→ SUPPLIED RECORDS:
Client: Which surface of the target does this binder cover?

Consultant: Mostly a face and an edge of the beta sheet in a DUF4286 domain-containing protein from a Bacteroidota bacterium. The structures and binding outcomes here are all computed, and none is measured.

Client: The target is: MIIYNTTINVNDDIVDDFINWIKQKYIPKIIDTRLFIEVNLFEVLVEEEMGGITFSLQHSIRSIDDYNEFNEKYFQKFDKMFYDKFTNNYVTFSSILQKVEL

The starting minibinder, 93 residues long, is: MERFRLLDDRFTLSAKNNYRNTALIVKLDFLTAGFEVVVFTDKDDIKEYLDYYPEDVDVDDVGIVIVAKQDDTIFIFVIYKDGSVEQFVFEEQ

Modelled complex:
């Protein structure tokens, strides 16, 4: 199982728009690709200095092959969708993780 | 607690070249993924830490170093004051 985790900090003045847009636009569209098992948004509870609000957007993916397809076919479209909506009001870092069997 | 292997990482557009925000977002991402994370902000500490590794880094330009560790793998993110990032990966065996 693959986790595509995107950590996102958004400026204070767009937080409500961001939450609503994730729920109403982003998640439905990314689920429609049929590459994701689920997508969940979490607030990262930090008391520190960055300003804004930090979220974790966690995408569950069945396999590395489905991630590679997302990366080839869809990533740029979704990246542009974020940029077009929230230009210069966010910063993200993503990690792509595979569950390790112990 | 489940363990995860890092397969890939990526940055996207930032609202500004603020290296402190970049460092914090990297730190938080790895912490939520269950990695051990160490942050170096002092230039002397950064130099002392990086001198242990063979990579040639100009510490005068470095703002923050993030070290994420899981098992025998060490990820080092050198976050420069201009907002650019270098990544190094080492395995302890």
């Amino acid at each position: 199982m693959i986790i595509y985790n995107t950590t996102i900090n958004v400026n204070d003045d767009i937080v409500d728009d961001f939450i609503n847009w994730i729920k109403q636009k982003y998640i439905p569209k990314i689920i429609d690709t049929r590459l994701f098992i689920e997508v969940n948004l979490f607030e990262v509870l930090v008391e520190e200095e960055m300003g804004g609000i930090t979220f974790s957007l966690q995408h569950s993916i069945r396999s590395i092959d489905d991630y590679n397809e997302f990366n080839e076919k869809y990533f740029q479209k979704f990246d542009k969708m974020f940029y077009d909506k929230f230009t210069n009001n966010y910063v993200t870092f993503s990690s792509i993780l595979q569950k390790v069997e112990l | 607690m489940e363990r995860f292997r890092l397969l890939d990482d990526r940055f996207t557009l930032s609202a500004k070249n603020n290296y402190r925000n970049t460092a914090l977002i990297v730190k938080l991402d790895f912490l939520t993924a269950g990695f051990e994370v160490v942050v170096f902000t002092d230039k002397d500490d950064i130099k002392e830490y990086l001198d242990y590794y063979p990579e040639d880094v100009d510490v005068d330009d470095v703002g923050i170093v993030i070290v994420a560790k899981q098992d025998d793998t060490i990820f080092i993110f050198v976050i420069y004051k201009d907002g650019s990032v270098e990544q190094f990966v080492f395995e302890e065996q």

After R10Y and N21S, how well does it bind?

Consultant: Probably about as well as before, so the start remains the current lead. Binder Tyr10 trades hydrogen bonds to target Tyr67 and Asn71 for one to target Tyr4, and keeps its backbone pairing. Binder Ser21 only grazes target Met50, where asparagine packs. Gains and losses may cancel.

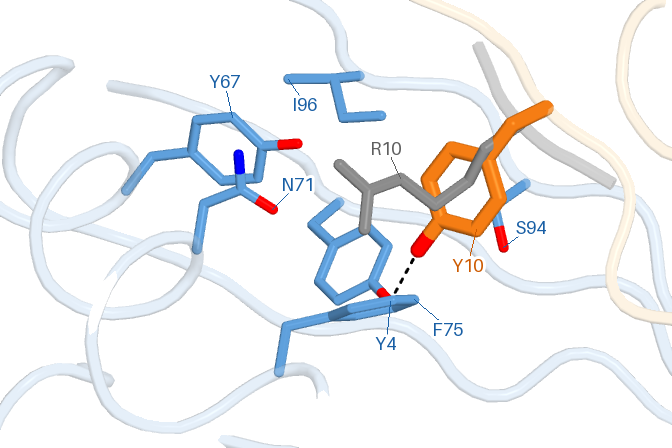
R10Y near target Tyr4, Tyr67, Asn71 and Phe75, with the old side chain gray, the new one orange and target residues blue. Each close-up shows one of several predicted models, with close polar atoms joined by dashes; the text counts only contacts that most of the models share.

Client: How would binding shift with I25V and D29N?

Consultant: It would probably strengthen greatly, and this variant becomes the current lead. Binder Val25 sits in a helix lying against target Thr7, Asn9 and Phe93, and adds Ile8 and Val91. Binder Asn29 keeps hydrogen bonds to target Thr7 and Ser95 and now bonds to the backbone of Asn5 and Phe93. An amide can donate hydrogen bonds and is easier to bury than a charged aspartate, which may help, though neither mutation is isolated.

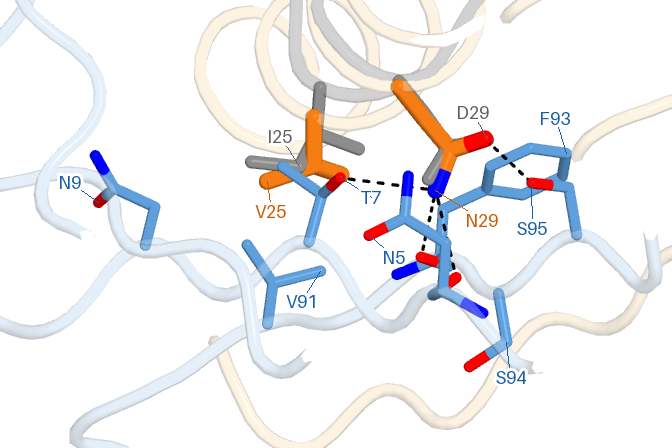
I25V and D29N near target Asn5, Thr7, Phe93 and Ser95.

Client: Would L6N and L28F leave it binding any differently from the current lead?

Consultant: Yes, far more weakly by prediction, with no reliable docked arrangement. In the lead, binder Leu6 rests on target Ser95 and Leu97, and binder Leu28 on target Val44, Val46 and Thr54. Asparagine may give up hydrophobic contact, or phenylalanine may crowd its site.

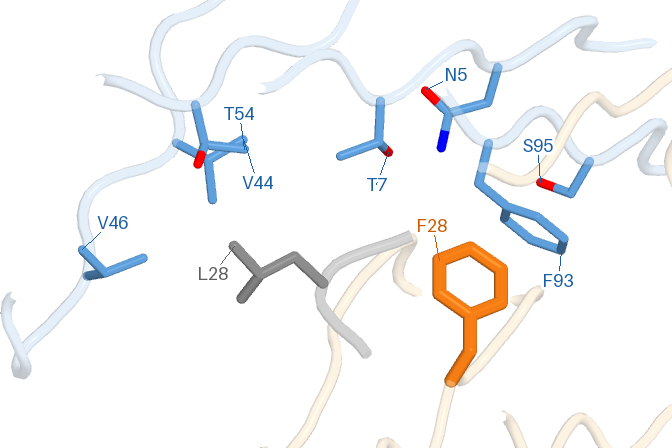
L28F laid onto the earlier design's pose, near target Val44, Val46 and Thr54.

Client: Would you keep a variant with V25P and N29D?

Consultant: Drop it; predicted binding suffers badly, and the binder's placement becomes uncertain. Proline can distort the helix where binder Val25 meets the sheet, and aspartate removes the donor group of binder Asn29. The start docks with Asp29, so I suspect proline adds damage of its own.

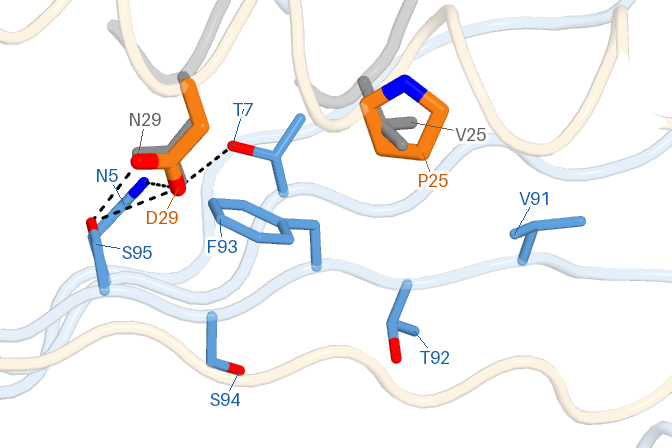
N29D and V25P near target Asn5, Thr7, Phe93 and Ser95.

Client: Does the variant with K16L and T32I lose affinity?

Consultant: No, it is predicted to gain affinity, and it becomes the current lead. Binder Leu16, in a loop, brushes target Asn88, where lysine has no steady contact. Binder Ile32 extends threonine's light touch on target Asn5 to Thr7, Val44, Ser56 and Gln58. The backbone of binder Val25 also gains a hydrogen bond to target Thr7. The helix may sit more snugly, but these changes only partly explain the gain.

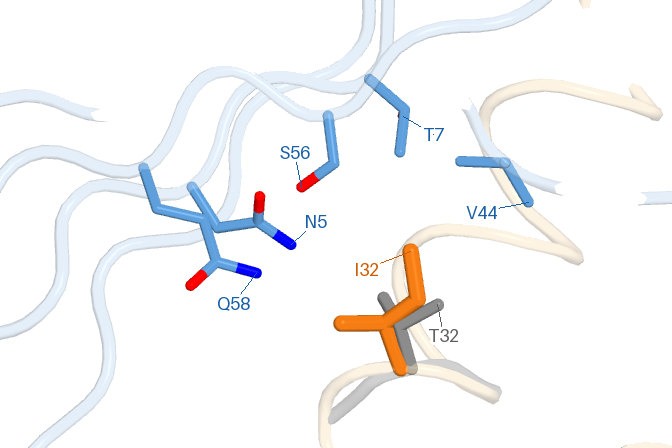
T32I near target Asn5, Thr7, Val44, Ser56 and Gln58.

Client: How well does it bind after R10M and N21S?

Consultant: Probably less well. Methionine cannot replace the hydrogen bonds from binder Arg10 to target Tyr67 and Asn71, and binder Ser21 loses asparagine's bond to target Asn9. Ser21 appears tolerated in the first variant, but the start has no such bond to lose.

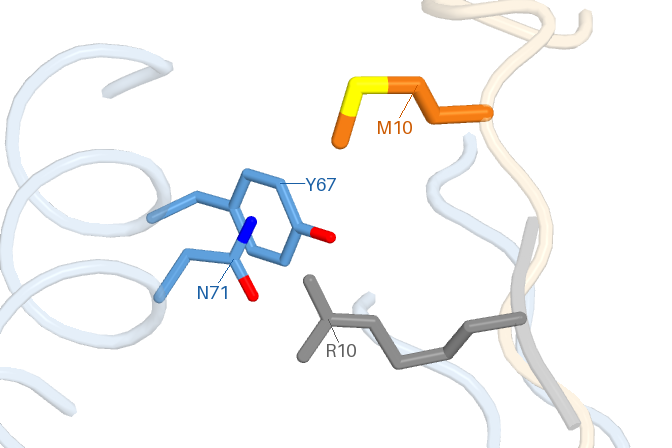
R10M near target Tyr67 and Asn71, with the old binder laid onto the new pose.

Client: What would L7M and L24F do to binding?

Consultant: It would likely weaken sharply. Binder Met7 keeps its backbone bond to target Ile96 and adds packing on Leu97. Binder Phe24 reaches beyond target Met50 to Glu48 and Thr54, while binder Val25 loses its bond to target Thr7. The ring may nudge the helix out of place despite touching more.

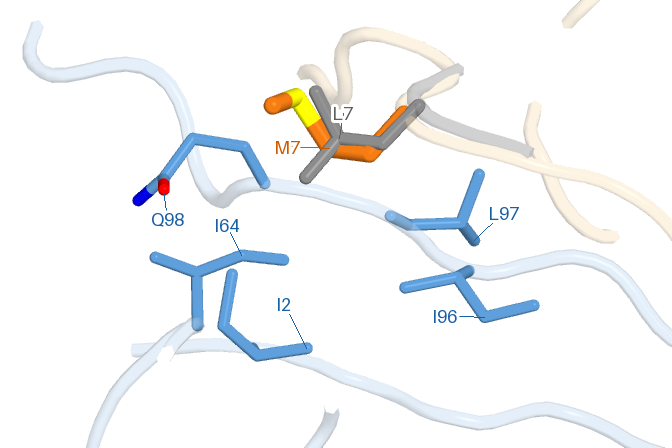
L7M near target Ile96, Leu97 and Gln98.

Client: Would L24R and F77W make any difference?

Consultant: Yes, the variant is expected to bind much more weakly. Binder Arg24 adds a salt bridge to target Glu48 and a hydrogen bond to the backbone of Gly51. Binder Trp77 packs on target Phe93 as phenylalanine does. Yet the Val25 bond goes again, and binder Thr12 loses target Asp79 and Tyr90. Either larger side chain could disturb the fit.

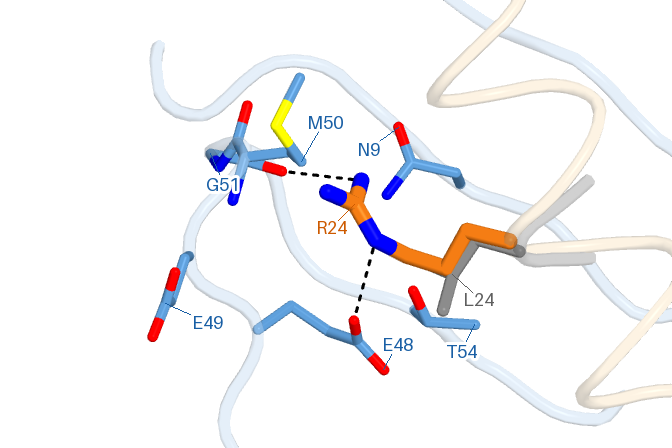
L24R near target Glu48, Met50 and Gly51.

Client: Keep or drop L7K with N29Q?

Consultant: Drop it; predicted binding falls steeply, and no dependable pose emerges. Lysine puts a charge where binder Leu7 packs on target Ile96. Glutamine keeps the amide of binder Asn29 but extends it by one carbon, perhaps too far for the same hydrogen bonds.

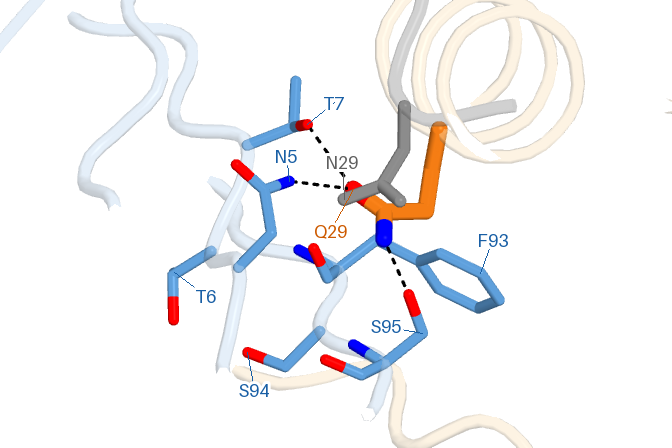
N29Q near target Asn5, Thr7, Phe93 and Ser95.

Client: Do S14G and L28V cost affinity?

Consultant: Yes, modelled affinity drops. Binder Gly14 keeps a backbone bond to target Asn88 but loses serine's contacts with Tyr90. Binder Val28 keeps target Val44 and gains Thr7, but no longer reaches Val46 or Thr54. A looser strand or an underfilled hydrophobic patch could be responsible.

→ PROMPT:
Drop the images and repeat the data exactly.

→ EXERCISE RESULT:
Client: Which surface of the target does this binder cover?

Consultant: Mostly a face and an edge of the beta sheet in a DUF4286 domain-containing protein from a Bacteroidota bacterium. The structures and binding outcomes here are all computed, and none is measured.

Client: The target is: MIIYNTTINVNDDIVDDFINWIKQKYIPKIIDTRLFIEVNLFEVLVEEEMGGITFSLQHSIRSIDDYNEFNEKYFQKFDKMFYDKFTNNYVTFSSILQKVEL

The starting minibinder, 93 residues long, is: MERFRLLDDRFTLSAKNNYRNTALIVKLDFLTAGFEVVVFTDKDDIKEYLDYYPEDVDVDDVGIVIVAKQDDTIFIFVIYKDGSVEQFVFEEQ

Modelled complex:
């Protein structure tokens, strides 16, 4: 199982728009690709200095092959969708993780 | 607690070249993924830490170093004051 985790900090003045847009636009569209098992948004509870609000957007993916397809076919479209909506009001870092069997 | 292997990482557009925000977002991402994370902000500490590794880094330009560790793998993110990032990966065996 693959986790595509995107950590996102958004400026204070767009937080409500961001939450609503994730729920109403982003998640439905990314689920429609049929590459994701689920997508969940979490607030990262930090008391520190960055300003804004930090979220974790966690995408569950069945396999590395489905991630590679997302990366080839869809990533740029979704990246542009974020940029077009929230230009210069966010910063993200993503990690792509595979569950390790112990 | 489940363990995860890092397969890939990526940055996207930032609202500004603020290296402190970049460092914090990297730190938080790895912490939520269950990695051990160490942050170096002092230039002397950064130099002392990086001198242990063979990579040639100009510490005068470095703002923050993030070290994420899981098992025998060490990820080092050198976050420069201009907002650019270098990544190094080492395995302890």
């Amino acid at each position: 199982m693959i986790i595509y985790n995107t950590t996102i900090n958004v400026n204070d003045d767009i937080v409500d728009d961001f939450i609503n847009w994730i729920k109403q636009k982003y998640i439905p569209k990314i689920i429609d690709t049929r590459l994701f098992i689920e997508v969940n948004l979490f607030e990262v509870l930090v008391e520190e200095e960055m300003g804004g609000i930090t979220f974790s957007l966690q995408h569950s993916i069945r396999s590395i092959d489905d991630y590679n397809e997302f990366n080839e076919k869809y990533f740029q479209k979704f990246d542009k969708m974020f940029y077009d909506k929230f230009t210069n009001n966010y910063v993200t870092f993503s990690s792509i993780l595979q569950k390790v069997e112990l | 607690m489940e363990r995860f292997r890092l397969l890939d990482d990526r940055f996207t557009l930032s609202a500004k070249n603020n290296y402190r925000n970049t460092a914090l977002i990297v730190k938080l991402d790895f912490l939520t993924a269950g990695f051990e994370v160490v942050v170096f902000t002092d230039k002397d500490d950064i130099k002392e830490y990086l001198d242990y590794y063979p990579e040639d880094v100009d510490v005068d330009d470095v703002g923050i170093v993030i070290v994420a560790k899981q098992d025998d793998t060490i990820f080092i993110f050198v976050i420069y004051k201009d907002g650019s990032v270098e990544q190094f990966v080492f395995e302890e065996q």

After R10Y and N21S, how well does it bind?

Consultant: Probably about as well as before, so the start remains the current lead. Binder Tyr10 trades hydrogen bonds to target Tyr67 and Asn71 for one to target Tyr4, and keeps its backbone pairing. Binder Ser21 only grazes target Met50, where asparagine packs. Gains and losses may cancel.

R10Y near target Tyr4, Tyr67, Asn71 and Phe75, with the old side chain gray, the new one orange and target residues blue. Each close-up shows one of several predicted models, with close polar atoms joined by dashes; the text counts only contacts that most of the models share.

Client: How would binding shift with I25V and D29N?

Consultant: It would probably strengthen greatly, and this variant becomes the current lead. Binder Val25 sits in a helix lying against target Thr7, Asn9 and Phe93, and adds Ile8 and Val91. Binder Asn29 keeps hydrogen bonds to target Thr7 and Ser95 and now bonds to the backbone of Asn5 and Phe93. An amide can donate hydrogen bonds and is easier to bury than a charged aspartate, which may help, though neither mutation is isolated.

I25V and D29N near target Asn5, Thr7, Phe93 and Ser95.

Client: Would L6N and L28F leave it binding any differently from the current lead?

Consultant: Yes, far more weakly by prediction, with no reliable docked arrangement. In the lead, binder Leu6 rests on target Ser95 and Leu97, and binder Leu28 on target Val44, Val46 and Thr54. Asparagine may give up hydrophobic contact, or phenylalanine may crowd its site.

L28F laid onto the earlier design's pose, near target Val44, Val46 and Thr54.

Client: Would you keep a variant with V25P and N29D?

Consultant: Drop it; predicted binding suffers badly, and the binder's placement becomes uncertain. Proline can distort the helix where binder Val25 meets the sheet, and aspartate removes the donor group of binder Asn29. The start docks with Asp29, so I suspect proline adds damage of its own.

N29D and V25P near target Asn5, Thr7, Phe93 and Ser95.

Client: Does the variant with K16L and T32I lose affinity?

Consultant: No, it is predicted to gain affinity, and it becomes the current lead. Binder Leu16, in a loop, brushes target Asn88, where lysine has no steady contact. Binder Ile32 extends threonine's light touch on target Asn5 to Thr7, Val44, Ser56 and Gln58. The backbone of binder Val25 also gains a hydrogen bond to target Thr7. The helix may sit more snugly, but these changes only partly explain the gain.

T32I near target Asn5, Thr7, Val44, Ser56 and Gln58.

Client: How well does it bind after R10M and N21S?

Consultant: Probably less well. Methionine cannot replace the hydrogen bonds from binder Arg10 to target Tyr67 and Asn71, and binder Ser21 loses asparagine's bond to target Asn9. Ser21 appears tolerated in the first variant, but the start has no such bond to lose.

R10M near target Tyr67 and Asn71, with the old binder laid onto the new pose.

Client: What would L7M and L24F do to binding?

Consultant: It would likely weaken sharply. Binder Met7 keeps its backbone bond to target Ile96 and adds packing on Leu97. Binder Phe24 reaches beyond target Met50 to Glu48 and Thr54, while binder Val25 loses its bond to target Thr7. The ring may nudge the helix out of place despite touching more.

L7M near target Ile96, Leu97 and Gln98.

Client: Would L24R and F77W make any difference?

Consultant: Yes, the variant is expected to bind much more weakly. Binder Arg24 adds a salt bridge to target Glu48 and a hydrogen bond to the backbone of Gly51. Binder Trp77 packs on target Phe93 as phenylalanine does. Yet the Val25 bond goes again, and binder Thr12 loses target Asp79 and Tyr90. Either larger side chain could disturb the fit.

L24R near target Glu48, Met50 and Gly51.

Client: Keep or drop L7K with N29Q?

Consultant: Drop it; predicted binding falls steeply, and no dependable pose emerges. Lysine puts a charge where binder Leu7 packs on target Ile96. Glutamine keeps the amide of binder Asn29 but extends it by one carbon, perhaps too far for the same hydrogen bonds.

N29Q near target Asn5, Thr7, Phe93 and Ser95.

Client: Do S14G and L28V cost affinity?

Consultant: Yes, modelled affinity drops. Binder Gly14 keeps a backbone bond to target Asn88 but loses serine's contacts with Tyr90. Binder Val28 keeps target Val44 and gains Thr7, but no longer reaches Val46 or Thr54. A looser strand or an underfilled hydrophobic patch could be responsible.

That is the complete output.